ACTION ITEM - What you give back must match the data exactly, minus the pictures.

INPUT FOR THIS TASK -

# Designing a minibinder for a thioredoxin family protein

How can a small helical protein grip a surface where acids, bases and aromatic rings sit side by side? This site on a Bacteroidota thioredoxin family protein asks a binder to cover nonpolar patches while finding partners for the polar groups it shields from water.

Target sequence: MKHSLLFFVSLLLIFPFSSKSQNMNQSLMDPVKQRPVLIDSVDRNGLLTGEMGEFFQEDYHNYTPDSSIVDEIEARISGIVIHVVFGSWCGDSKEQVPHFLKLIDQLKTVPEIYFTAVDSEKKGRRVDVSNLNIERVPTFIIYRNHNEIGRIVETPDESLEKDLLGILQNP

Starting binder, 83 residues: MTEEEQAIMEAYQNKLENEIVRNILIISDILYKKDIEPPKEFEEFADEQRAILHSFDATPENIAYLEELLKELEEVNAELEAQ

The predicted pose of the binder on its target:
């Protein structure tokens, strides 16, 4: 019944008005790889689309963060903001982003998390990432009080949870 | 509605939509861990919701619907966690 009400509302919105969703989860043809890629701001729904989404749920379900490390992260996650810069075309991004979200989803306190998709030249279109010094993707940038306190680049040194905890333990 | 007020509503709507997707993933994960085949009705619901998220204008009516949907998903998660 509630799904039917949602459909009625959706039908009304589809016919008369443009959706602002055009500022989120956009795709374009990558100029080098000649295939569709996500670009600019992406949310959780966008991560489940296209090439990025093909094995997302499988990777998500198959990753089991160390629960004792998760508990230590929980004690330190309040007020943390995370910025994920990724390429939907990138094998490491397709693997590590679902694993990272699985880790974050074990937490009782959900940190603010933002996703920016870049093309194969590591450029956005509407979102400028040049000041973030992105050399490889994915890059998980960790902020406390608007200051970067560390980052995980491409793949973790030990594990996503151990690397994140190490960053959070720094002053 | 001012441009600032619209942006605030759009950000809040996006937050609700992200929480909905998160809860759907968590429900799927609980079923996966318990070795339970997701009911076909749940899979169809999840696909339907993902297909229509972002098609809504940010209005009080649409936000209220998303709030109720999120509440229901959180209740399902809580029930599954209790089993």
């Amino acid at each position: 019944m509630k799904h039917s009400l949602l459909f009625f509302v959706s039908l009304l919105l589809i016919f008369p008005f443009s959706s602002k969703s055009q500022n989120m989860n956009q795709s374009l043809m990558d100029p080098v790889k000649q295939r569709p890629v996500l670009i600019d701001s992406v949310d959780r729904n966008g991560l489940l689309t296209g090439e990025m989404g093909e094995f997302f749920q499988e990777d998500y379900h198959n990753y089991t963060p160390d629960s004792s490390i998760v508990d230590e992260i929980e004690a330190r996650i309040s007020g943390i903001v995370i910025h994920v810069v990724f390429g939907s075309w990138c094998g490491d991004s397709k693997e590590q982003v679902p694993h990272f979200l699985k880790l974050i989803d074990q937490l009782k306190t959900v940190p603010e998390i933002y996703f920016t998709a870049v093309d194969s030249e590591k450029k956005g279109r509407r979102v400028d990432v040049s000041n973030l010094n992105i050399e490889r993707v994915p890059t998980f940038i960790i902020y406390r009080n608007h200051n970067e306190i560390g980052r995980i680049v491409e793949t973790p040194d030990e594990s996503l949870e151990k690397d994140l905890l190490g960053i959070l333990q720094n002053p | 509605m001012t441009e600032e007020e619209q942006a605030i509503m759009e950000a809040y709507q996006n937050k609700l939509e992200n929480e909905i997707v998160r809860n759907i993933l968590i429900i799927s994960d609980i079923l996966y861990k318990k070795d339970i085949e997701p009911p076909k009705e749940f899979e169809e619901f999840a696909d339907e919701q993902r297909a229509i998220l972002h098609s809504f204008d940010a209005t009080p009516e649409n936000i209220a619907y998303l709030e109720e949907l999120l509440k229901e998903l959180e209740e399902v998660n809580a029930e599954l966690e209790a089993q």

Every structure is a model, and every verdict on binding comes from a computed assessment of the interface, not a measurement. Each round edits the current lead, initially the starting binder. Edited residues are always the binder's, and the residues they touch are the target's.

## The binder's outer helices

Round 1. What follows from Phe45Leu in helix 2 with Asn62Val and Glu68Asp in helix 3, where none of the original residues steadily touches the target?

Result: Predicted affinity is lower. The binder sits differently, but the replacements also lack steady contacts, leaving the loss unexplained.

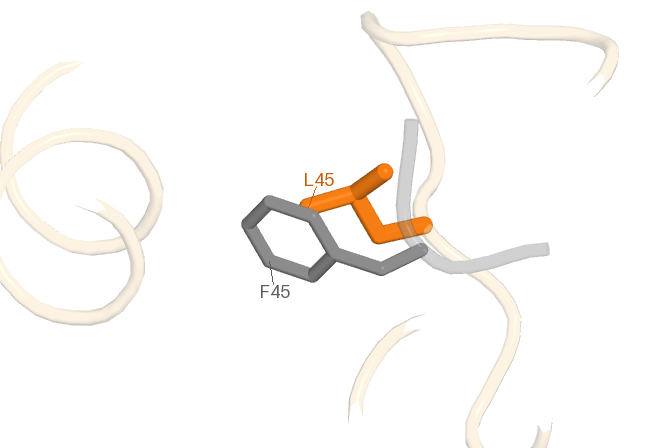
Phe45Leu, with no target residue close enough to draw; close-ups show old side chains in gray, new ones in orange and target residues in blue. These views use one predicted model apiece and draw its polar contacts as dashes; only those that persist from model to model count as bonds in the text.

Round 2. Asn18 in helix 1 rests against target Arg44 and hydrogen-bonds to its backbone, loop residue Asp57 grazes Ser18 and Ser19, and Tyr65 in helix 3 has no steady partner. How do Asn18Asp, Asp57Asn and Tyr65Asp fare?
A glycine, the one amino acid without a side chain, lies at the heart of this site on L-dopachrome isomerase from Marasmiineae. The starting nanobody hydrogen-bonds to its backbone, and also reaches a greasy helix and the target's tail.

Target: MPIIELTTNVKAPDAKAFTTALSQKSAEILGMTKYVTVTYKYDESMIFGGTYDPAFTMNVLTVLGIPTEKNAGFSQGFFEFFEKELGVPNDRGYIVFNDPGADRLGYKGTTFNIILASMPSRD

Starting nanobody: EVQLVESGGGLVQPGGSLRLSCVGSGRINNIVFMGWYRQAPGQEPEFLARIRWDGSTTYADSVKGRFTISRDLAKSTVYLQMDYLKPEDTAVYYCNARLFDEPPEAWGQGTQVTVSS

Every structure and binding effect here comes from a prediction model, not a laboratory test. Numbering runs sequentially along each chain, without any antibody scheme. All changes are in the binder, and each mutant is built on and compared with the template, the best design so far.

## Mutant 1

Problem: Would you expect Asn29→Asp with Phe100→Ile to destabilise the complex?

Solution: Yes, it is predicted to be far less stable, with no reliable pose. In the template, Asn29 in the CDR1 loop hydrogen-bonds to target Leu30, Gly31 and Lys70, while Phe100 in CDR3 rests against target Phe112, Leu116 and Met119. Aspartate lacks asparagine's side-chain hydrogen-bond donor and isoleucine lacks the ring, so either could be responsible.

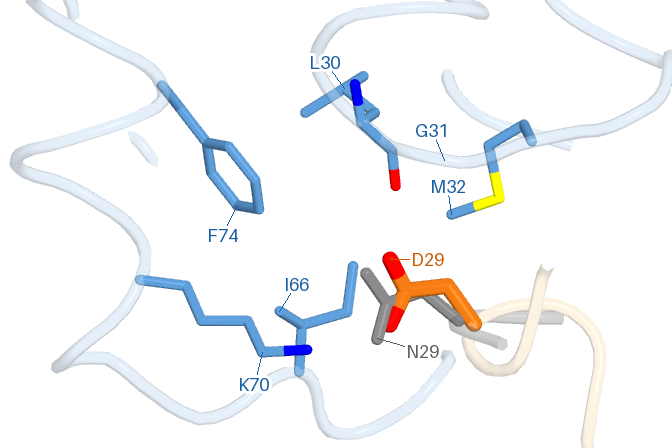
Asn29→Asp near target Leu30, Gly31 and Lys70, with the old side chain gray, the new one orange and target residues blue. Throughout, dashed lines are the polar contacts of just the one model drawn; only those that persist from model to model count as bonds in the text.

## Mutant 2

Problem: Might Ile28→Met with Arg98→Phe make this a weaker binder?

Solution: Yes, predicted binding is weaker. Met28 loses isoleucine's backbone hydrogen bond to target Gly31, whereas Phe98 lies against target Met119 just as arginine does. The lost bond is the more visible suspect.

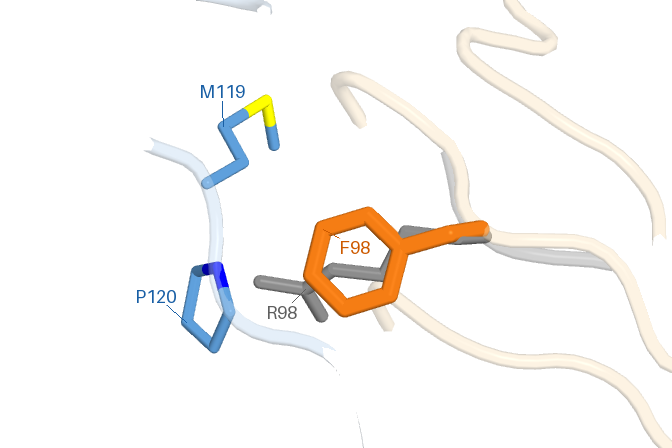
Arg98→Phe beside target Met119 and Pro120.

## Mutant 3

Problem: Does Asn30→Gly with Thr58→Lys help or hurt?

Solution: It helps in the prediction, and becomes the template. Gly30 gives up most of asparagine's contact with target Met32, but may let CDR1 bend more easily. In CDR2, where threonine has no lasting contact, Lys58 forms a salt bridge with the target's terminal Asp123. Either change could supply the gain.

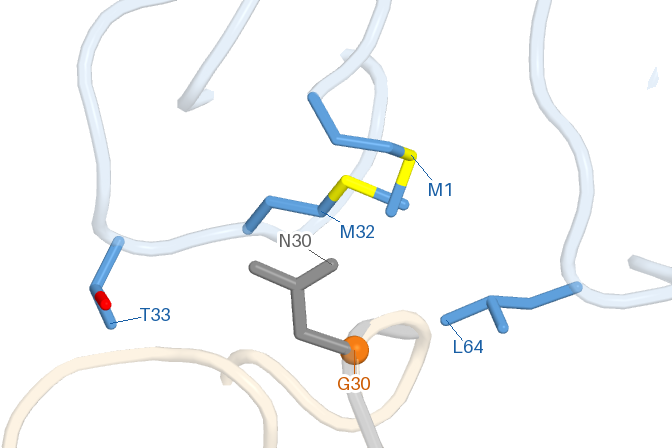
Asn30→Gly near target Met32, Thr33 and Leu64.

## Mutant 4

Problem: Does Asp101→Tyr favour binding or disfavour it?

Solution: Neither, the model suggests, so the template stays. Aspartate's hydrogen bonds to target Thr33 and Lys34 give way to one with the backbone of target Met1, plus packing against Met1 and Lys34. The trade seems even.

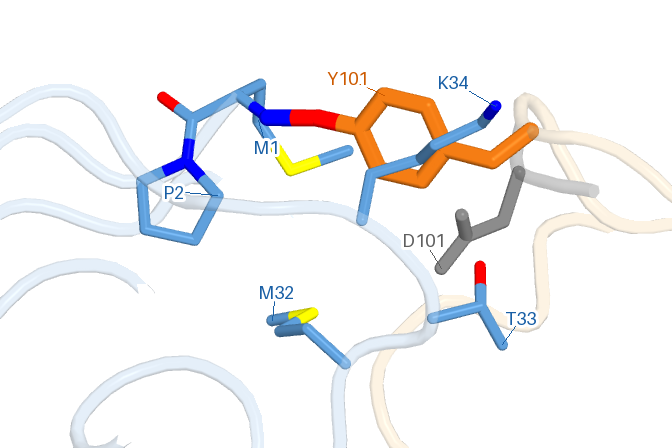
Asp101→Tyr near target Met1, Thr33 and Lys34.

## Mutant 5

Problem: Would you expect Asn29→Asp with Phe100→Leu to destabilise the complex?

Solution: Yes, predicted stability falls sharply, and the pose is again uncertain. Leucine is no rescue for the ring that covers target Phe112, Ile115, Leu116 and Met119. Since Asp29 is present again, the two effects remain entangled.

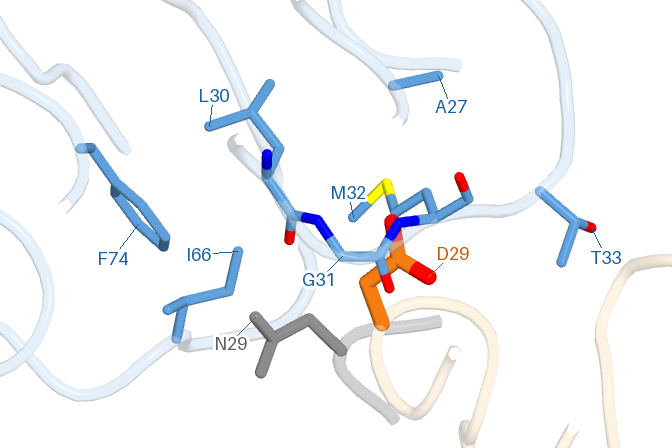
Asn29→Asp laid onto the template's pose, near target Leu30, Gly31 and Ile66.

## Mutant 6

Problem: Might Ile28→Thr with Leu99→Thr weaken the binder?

WRITTEN RESPONSE -
# Designing a minibinder for a thioredoxin family protein

How can a small helical protein grip a surface where acids, bases and aromatic rings sit side by side? This site on a Bacteroidota thioredoxin family protein asks a binder to cover nonpolar patches while finding partners for the polar groups it shields from water.

Target sequence: MKHSLLFFVSLLLIFPFSSKSQNMNQSLMDPVKQRPVLIDSVDRNGLLTGEMGEFFQEDYHNYTPDSSIVDEIEARISGIVIHVVFGSWCGDSKEQVPHFLKLIDQLKTVPEIYFTAVDSEKKGRRVDVSNLNIERVPTFIIYRNHNEIGRIVETPDESLEKDLLGILQNP

Starting binder, 83 residues: MTEEEQAIMEAYQNKLENEIVRNILIISDILYKKDIEPPKEFEEFADEQRAILHSFDATPENIAYLEELLKELEEVNAELEAQ

The predicted pose of the binder on its target:
């Protein structure tokens, strides 16, 4: 019944008005790889689309963060903001982003998390990432009080949870 | 509605939509861990919701619907966690 009400509302919105969703989860043809890629701001729904989404749920379900490390992260996650810069075309991004979200989803306190998709030249279109010094993707940038306190680049040194905890333990 | 007020509503709507997707993933994960085949009705619901998220204008009516949907998903998660 509630799904039917949602459909009625959706039908009304589809016919008369443009959706602002055009500022989120956009795709374009990558100029080098000649295939569709996500670009600019992406949310959780966008991560489940296209090439990025093909094995997302499988990777998500198959990753089991160390629960004792998760508990230590929980004690330190309040007020943390995370910025994920990724390429939907990138094998490491397709693997590590679902694993990272699985880790974050074990937490009782959900940190603010933002996703920016870049093309194969590591450029956005509407979102400028040049000041973030992105050399490889994915890059998980960790902020406390608007200051970067560390980052995980491409793949973790030990594990996503151990690397994140190490960053959070720094002053 | 001012441009600032619209942006605030759009950000809040996006937050609700992200929480909905998160809860759907968590429900799927609980079923996966318990070795339970997701009911076909749940899979169809999840696909339907993902297909229509972002098609809504940010209005009080649409936000209220998303709030109720999120509440229901959180209740399902809580029930599954209790089993």
């Amino acid at each position: 019944m509630k799904h039917s009400l949602l459909f009625f509302v959706s039908l009304l919105l589809i016919f008369p008005f443009s959706s602002k969703s055009q500022n989120m989860n956009q795709s374009l043809m990558d100029p080098v790889k000649q295939r569709p890629v996500l670009i600019d701001s992406v949310d959780r729904n966008g991560l489940l689309t296209g090439e990025m989404g093909e094995f997302f749920q499988e990777d998500y379900h198959n990753y089991t963060p160390d629960s004792s490390i998760v508990d230590e992260i929980e004690a330190r996650i309040s007020g943390i903001v995370i910025h994920v810069v990724f390429g939907s075309w990138c094998g490491d991004s397709k693997e590590q982003v679902p694993h990272f979200l699985k880790l974050i989803d074990q937490l009782k306190t959900v940190p603010e998390i933002y996703f920016t998709a870049v093309d194969s030249e590591k450029k956005g279109r509407r979102v400028d990432v040049s000041n973030l010094n992105i050399e490889r993707v994915p890059t998980f940038i960790i902020y406390r009080n608007h200051n970067e306190i560390g980052r995980i680049v491409e793949t973790p040194d030990e594990s996503l949870e151990k690397d994140l905890l190490g960053i959070l333990q720094n002053p | 509605m001012t441009e600032e007020e619209q942006a605030i509503m759009e950000a809040y709507q996006n937050k609700l939509e992200n929480e909905i997707v998160r809860n759907i993933l968590i429900i799927s994960d609980i079923l996966y861990k318990k070795d339970i085949e997701p009911p076909k009705e749940f899979e169809e619901f999840a696909d339907e919701q993902r297909a229509i998220l972002h098609s809504f204008d940010a209005t009080p009516e649409n936000i209220a619907y998303l709030e109720e949907l999120l509440k229901e998903l959180e209740e399902v998660n809580a029930e599954l966690e209790a089993q």

Every structure is a model, and every verdict on binding comes from a computed assessment of the interface, not a measurement. Each round edits the current lead, initially the starting binder. Edited residues are always the binder's, and the residues they touch are the target's.

## The binder's outer helices

Round 1. What follows from Phe45Leu in helix 2 with Asn62Val and Glu68Asp in helix 3, where none of the original residues steadily touches the target?

Result: Predicted affinity is lower. The binder sits differently, but the replacements also lack steady contacts, leaving the loss unexplained.

Phe45Leu, with no target residue close enough to draw; close-ups show old side chains in gray, new ones in orange and target residues in blue. These views use one predicted model apiece and draw its polar contacts as dashes; only those that persist from model to model count as bonds in the text.

Round 2. Asn18 in helix 1 rests against target Arg44 and hydrogen-bonds to its backbone, loop residue Asp57 grazes Ser18 and Ser19, and Tyr65 in helix 3 has no steady partner. How do Asn18Asp, Asp57Asn and Tyr65Asp fare?
A glycine, the one amino acid without a side chain, lies at the heart of this site on L-dopachrome isomerase from Marasmiineae. The starting nanobody hydrogen-bonds to its backbone, and also reaches a greasy helix and the target's tail.

Target: MPIIELTTNVKAPDAKAFTTALSQKSAEILGMTKYVTVTYKYDESMIFGGTYDPAFTMNVLTVLGIPTEKNAGFSQGFFEFFEKELGVPNDRGYIVFNDPGADRLGYKGTTFNIILASMPSRD

Starting nanobody: EVQLVESGGGLVQPGGSLRLSCVGSGRINNIVFMGWYRQAPGQEPEFLARIRWDGSTTYADSVKGRFTISRDLAKSTVYLQMDYLKPEDTAVYYCNARLFDEPPEAWGQGTQVTVSS

Every structure and binding effect here comes from a prediction model, not a laboratory test. Numbering runs sequentially along each chain, without any antibody scheme. All changes are in the binder, and each mutant is built on and compared with the template, the best design so far.

## Mutant 1

Problem: Would you expect Asn29→Asp with Phe100→Ile to destabilise the complex?

Solution: Yes, it is predicted to be far less stable, with no reliable pose. In the template, Asn29 in the CDR1 loop hydrogen-bonds to target Leu30, Gly31 and Lys70, while Phe100 in CDR3 rests against target Phe112, Leu116 and Met119. Aspartate lacks asparagine's side-chain hydrogen-bond donor and isoleucine lacks the ring, so either could be responsible.

Asn29→Asp near target Leu30, Gly31 and Lys70, with the old side chain gray, the new one orange and target residues blue. Throughout, dashed lines are the polar contacts of just the one model drawn; only those that persist from model to model count as bonds in the text.

## Mutant 2

Problem: Might Ile28→Met with Arg98→Phe make this a weaker binder?

Solution: Yes, predicted binding is weaker. Met28 loses isoleucine's backbone hydrogen bond to target Gly31, whereas Phe98 lies against target Met119 just as arginine does. The lost bond is the more visible suspect.

Arg98→Phe beside target Met119 and Pro120.

## Mutant 3

Problem: Does Asn30→Gly with Thr58→Lys help or hurt?

Solution: It helps in the prediction, and becomes the template. Gly30 gives up most of asparagine's contact with target Met32, but may let CDR1 bend more easily. In CDR2, where threonine has no lasting contact, Lys58 forms a salt bridge with the target's terminal Asp123. Either change could supply the gain.

Asn30→Gly near target Met32, Thr33 and Leu64.

## Mutant 4

Problem: Does Asp101→Tyr favour binding or disfavour it?

Solution: Neither, the model suggests, so the template stays. Aspartate's hydrogen bonds to target Thr33 and Lys34 give way to one with the backbone of target Met1, plus packing against Met1 and Lys34. The trade seems even.

Asp101→Tyr near target Met1, Thr33 and Lys34.

## Mutant 5

Problem: Would you expect Asn29→Asp with Phe100→Leu to destabilise the complex?

Solution: Yes, predicted stability falls sharply, and the pose is again uncertain. Leucine is no rescue for the ring that covers target Phe112, Ile115, Leu116 and Met119. Since Asp29 is present again, the two effects remain entangled.

Asn29→Asp laid onto the template's pose, near target Leu30, Gly31 and Ile66.

## Mutant 6

Problem: Might Ile28→Thr with Leu99→Thr weaken the binder?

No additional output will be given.